Despite the reforms, protest sentiments did not diminish. On April 21, the state of emergency was finally lifted, but that did not help either. Armed riots and anti-government protests began in the country. A mouthful of freedom for the opposition meant a civil war for Assad, since those who disagreed demanded the impossible - political reforms unacceptable for the ruling family, and, in particular, the resignation of the president.
The decision to use the army to disperse the protesters led to the mass casualties among the opposition - by the end of May, according to various estimates, the number of victims among the dissenters exceeded one thousand. The opposition accused the army of using chemical weapons of mass destruction. These allegations were regularly heard in subsequent years.
In May 2011, the US and EU imposed sanctions against Syria. The country has lost supplies of Western weapons, while foreign bank accounts of the Syrian government elite, including the accounts of Assad himself, had been frozen.
Despite the discontent of the population, Assad had no doubt that he would keep the presidency even after the 2014 elections. Indeed, on June 3, 2014, in the conditions of incessant civil war, Bashar Assad was elected for a third presidential term.
The greatest threat to his authority and stability in the country was the terrorist organization ISIL. At the same time, the opposition was supported by main European countries, the United States and nearby neighbours - Israel, Turkey, Saudi Arabia and Qatar. In view of the superior enemy forces at the end of 2015, Bashar al-Assad officially appealed to the President of the Russian Federation Vladimir Putin for help.
Vladimir Putin and Bashar al-Assad in Russia
Vladimir Putin and the Federation Council agreed and sent military troops to fight terrorists and restore control over the territory of the country by government forces of Damascus. By the way, at that time Russian companies Stroytransgaz and Tatneft had been operating in Syria for about ten years, so the economic interest of the Russian Federation was easily explained.
Basharа Al-Assad’s personal life
A year after being elected to the first presidential term, Assad married his childhood friend, Asma al-Akhras, the daughter of a respected cardiologist, and a descendant of a Syrian Sunni family. Perhaps his choice was influenced by his father’s death from heart failure.
Bashar Al-Assad’s wife - Asma al-Akhras
The young woman was a certified economist and a specialist in computer technology. She spent most of her life in London, where she received an education. There she also had an internship at the JP Morgan bank.

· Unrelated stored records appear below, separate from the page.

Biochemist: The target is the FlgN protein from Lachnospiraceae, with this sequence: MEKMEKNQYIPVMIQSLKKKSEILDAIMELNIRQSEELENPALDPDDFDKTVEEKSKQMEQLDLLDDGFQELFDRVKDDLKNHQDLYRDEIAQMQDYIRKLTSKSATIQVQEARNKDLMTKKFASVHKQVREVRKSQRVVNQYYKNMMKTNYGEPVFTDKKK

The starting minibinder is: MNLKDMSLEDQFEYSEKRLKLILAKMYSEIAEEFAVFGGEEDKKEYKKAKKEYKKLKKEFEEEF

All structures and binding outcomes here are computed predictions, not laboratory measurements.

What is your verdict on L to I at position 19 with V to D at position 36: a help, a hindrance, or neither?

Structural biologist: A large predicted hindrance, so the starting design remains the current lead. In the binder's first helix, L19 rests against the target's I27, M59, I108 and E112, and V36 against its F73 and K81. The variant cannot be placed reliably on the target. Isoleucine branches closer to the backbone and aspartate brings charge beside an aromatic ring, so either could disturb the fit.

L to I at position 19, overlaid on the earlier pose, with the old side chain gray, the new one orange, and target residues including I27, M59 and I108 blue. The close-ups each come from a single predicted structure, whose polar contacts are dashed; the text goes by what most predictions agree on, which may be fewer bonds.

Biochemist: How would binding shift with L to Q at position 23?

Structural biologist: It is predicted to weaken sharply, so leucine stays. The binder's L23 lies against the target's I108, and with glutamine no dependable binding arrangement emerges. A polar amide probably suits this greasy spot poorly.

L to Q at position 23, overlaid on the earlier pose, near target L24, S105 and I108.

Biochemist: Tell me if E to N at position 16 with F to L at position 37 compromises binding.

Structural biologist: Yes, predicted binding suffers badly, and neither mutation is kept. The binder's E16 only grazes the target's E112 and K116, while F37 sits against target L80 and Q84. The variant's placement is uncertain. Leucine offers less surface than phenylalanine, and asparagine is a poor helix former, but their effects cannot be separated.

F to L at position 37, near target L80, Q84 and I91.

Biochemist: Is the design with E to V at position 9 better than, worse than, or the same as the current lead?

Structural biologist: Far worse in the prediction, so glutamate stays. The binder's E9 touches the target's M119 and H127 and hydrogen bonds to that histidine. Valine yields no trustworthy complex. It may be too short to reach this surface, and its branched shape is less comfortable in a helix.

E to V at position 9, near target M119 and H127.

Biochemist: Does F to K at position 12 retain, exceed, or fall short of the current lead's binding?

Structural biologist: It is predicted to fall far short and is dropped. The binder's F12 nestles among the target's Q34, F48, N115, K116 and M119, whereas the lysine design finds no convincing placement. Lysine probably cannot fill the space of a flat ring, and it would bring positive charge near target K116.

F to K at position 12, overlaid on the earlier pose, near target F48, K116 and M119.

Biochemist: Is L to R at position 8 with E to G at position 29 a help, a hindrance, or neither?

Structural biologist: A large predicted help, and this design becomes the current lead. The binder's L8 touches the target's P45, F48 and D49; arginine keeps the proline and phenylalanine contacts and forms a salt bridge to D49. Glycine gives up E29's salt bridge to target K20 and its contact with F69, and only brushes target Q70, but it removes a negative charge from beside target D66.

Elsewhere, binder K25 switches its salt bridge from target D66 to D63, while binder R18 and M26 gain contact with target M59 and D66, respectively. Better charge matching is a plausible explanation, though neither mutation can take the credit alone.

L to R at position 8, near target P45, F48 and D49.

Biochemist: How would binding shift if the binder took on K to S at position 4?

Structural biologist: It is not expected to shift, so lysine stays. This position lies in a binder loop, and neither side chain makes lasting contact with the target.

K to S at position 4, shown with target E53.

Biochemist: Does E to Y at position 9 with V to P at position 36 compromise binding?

After marriage and upon returning to Syria, Asma al-Akhras gave birth to their two sons and a daughter. In 2008, she led the ranking of the most beautiful presidents’ wives according to the French magazine Elle.
Bashar Al-Assad now
Just a few years ago, Bashar al-Assad was a respected politician in the West with a reputation as a democrat and reformer. However, after the destabilization of the situation in the Middle East and the aggravation of the situation with ISIL, the overwhelming majority of the Western media call him nothing less than a “bloody dictator”. Yet, Bashar al-Assad states that he will not voluntarily leave his post.